И мы с любовью смотрели на четвероногое существо, безмятежно спящее у костра. К концу февраля 1945 года наши войска заняли плацдарм на Одере. Дороги на Берлин были перерыты громадными противотанковыми рвами, и наши саперы наводили через них временные, но крепкие мосты. Орудия, расчеты, наблюдатели, корректировщики – все были готовы. По ту сторону моста – разрушенная германская деревня, на окраине ее – кирха с кладбищем. Предупредили: будьте осторожны, бродят отставшие немецкие подразделения, много снайперов из подростков 14-15 лет, одетых по-граждански, стреляют откуда угодно.

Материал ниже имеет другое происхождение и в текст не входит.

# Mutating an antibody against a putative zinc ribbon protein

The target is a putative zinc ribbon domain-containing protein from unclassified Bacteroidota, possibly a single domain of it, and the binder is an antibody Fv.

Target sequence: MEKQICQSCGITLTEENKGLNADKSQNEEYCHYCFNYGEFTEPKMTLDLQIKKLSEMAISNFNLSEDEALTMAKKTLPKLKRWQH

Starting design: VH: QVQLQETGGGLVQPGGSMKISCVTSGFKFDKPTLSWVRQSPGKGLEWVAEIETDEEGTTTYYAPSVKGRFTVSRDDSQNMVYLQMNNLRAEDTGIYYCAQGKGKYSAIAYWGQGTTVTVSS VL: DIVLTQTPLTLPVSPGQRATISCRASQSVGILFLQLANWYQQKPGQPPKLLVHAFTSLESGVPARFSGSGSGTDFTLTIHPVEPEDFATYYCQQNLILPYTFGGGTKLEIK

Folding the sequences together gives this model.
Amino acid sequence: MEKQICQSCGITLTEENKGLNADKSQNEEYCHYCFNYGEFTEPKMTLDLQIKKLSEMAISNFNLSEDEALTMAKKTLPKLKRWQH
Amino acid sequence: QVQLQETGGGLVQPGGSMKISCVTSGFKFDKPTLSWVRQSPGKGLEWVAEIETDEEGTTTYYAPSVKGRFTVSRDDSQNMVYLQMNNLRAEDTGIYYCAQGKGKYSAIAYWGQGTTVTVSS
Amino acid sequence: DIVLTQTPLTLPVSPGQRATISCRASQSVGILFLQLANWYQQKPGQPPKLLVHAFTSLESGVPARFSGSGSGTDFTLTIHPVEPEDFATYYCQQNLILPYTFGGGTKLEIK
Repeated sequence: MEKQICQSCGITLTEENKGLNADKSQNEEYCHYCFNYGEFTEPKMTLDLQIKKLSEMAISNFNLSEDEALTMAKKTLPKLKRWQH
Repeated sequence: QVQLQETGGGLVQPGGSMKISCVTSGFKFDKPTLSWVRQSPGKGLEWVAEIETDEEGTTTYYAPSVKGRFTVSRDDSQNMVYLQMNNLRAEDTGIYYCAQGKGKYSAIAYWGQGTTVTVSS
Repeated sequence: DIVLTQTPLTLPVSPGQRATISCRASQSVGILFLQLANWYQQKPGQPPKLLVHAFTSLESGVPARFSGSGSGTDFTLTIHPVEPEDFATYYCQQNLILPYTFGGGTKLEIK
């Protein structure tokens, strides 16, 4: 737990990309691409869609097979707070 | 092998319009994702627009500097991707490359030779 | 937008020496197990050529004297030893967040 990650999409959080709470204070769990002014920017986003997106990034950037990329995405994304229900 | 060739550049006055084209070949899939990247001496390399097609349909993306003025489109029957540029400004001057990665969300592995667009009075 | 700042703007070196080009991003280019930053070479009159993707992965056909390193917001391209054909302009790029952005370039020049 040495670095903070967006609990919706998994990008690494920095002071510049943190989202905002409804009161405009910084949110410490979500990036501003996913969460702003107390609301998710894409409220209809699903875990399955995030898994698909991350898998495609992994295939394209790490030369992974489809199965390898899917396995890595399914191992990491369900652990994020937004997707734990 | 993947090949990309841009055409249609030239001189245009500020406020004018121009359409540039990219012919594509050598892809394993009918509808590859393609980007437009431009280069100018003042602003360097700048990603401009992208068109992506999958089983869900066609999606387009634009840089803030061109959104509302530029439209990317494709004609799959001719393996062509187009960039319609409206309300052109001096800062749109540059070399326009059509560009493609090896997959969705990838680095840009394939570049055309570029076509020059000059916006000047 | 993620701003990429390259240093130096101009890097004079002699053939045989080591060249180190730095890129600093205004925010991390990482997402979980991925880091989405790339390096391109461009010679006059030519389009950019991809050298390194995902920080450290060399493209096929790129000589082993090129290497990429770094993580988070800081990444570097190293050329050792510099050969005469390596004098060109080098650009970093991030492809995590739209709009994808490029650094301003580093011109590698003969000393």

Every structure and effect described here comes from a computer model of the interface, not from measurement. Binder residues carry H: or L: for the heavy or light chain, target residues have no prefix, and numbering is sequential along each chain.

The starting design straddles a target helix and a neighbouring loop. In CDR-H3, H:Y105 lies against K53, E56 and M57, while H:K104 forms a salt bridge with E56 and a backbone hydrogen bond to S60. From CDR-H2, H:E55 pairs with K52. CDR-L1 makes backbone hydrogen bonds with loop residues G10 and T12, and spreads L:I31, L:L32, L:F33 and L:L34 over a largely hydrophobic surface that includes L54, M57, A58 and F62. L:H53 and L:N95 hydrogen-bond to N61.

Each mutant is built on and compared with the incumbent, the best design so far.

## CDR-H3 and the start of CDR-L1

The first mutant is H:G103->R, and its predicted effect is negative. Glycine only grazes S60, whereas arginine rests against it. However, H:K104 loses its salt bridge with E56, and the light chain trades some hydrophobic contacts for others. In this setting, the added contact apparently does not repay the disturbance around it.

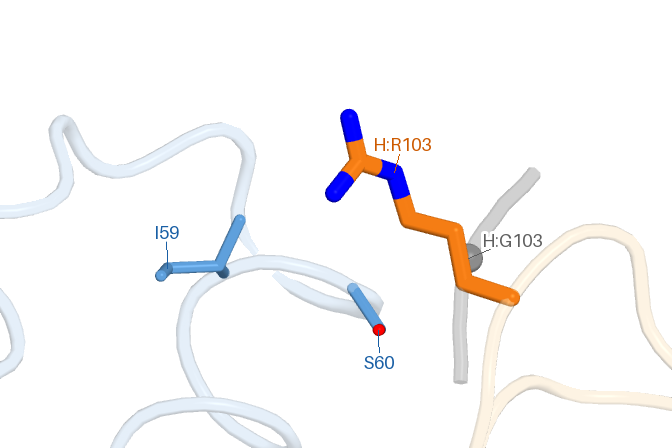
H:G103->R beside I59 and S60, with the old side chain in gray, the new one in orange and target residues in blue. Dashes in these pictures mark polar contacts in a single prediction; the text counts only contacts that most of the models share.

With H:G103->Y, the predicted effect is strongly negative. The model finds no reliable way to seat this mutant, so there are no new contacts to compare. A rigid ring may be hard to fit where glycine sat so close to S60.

Пообедав, закурили и стали наблюдать, как Ванька бегает по «новому хозяйству», обнюхивает каждый куст своим курносым носом и, поднимая заднюю ногу, серьезно ставит метки.

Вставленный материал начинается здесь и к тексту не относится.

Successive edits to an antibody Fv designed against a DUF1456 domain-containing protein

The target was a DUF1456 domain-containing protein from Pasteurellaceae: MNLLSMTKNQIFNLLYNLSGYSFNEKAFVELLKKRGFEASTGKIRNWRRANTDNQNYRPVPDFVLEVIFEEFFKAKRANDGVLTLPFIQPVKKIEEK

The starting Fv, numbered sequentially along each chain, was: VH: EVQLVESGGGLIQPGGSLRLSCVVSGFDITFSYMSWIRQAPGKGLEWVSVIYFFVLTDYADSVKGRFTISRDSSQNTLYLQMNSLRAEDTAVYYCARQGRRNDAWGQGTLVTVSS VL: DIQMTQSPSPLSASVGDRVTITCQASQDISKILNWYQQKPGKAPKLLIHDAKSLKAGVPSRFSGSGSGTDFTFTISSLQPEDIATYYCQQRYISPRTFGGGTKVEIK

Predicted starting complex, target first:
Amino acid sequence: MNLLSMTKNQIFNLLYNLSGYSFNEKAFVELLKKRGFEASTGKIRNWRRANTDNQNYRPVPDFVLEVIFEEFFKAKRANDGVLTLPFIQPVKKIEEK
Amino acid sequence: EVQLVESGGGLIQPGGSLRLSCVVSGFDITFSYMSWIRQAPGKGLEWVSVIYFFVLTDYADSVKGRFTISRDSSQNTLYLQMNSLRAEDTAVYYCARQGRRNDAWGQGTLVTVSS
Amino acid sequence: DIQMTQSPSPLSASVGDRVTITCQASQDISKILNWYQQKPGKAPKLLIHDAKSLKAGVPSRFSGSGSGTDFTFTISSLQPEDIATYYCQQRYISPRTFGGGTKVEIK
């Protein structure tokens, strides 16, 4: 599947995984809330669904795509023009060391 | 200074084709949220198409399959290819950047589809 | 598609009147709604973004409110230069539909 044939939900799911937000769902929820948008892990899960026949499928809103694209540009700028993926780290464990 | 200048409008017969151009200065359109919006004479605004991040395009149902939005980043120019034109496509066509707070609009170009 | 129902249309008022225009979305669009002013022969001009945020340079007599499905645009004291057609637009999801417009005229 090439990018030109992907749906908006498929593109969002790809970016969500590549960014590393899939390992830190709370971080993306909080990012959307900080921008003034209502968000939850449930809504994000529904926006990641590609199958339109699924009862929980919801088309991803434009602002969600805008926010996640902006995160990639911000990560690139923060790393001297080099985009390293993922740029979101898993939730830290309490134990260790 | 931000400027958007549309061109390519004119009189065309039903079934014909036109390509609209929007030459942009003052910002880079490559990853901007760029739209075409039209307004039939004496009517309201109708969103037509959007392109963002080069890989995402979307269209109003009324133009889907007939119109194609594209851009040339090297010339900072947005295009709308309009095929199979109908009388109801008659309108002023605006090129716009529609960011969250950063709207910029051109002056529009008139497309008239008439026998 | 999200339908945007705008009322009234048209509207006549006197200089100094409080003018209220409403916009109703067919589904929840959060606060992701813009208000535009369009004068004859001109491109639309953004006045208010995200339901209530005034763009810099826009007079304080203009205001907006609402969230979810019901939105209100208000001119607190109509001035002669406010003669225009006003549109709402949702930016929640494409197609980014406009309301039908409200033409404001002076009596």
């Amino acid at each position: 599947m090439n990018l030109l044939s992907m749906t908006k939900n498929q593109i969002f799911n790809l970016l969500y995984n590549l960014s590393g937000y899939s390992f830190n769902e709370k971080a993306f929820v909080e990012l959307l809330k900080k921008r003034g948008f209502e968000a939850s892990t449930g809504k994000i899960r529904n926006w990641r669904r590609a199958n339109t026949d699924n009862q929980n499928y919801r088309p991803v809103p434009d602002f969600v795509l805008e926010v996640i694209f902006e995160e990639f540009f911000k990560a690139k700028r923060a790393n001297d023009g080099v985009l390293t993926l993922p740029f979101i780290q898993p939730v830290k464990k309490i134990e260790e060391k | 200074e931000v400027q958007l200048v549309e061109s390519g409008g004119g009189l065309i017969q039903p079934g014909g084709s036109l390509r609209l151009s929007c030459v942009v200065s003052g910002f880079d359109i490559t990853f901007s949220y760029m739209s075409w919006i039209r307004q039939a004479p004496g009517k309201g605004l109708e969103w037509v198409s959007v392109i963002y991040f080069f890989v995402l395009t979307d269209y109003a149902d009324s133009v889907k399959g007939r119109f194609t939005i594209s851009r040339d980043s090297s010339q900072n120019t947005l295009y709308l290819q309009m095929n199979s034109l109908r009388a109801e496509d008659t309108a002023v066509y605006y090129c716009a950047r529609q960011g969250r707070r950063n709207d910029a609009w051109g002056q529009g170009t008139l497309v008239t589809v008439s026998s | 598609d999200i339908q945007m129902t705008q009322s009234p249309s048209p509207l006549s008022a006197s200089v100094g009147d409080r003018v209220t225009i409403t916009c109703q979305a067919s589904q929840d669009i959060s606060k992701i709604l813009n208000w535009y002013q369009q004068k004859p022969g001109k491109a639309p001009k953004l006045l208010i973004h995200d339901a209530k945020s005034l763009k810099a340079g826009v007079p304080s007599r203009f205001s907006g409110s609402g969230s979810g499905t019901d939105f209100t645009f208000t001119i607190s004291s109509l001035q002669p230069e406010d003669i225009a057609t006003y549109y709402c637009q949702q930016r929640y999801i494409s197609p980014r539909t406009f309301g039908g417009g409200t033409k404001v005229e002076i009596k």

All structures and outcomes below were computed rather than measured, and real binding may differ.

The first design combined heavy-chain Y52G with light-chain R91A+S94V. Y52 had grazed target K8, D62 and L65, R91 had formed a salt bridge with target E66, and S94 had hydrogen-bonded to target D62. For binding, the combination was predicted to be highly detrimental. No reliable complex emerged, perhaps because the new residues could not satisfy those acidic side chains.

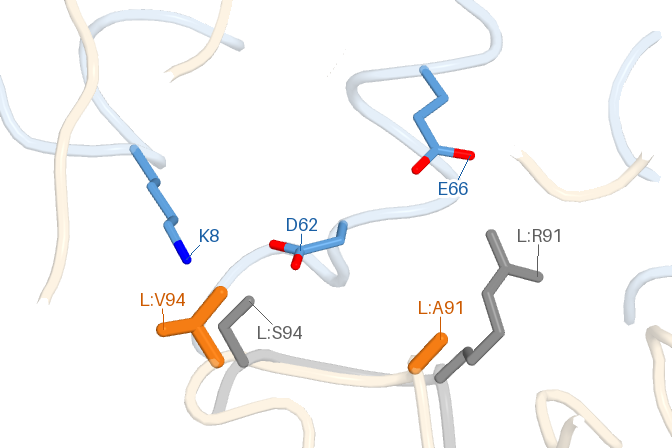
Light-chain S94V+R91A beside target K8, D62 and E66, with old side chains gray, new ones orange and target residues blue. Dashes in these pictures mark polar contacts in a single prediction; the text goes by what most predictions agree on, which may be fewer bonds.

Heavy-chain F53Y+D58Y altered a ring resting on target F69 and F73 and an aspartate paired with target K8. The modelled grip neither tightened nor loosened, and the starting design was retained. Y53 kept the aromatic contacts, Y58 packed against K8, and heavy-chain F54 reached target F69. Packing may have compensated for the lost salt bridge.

Наводчик уточняет: сколько собаки живут? Кто-то ответил, что не более 15-20 лет. Но что такое? Ванька вдруг упал, рыжие глаза в недоумении смотрели на нас. Это ударил далекий выстрел: «Кукушка!».

- Ванька! – взревел Иван. Мгновение – и за бруствер. И на широкой спине Ивана в эхе второго выстрела под левой лопаткой расплылась алая роза крови…

- Кирха! Тудыть его мать, там он!

- Санитара! Орудия к бою, - заорал я во всю глотку.

А два Ивана из последних сил ползли друг к другу…

- Огонь!

В бинокль было видно, как кирха оседает в облаке пыли, превращаясь в дымящуюся кучу щебня. Дрожащая тишина, пропахшая порохом и горячим металлом, обрушилась на нас.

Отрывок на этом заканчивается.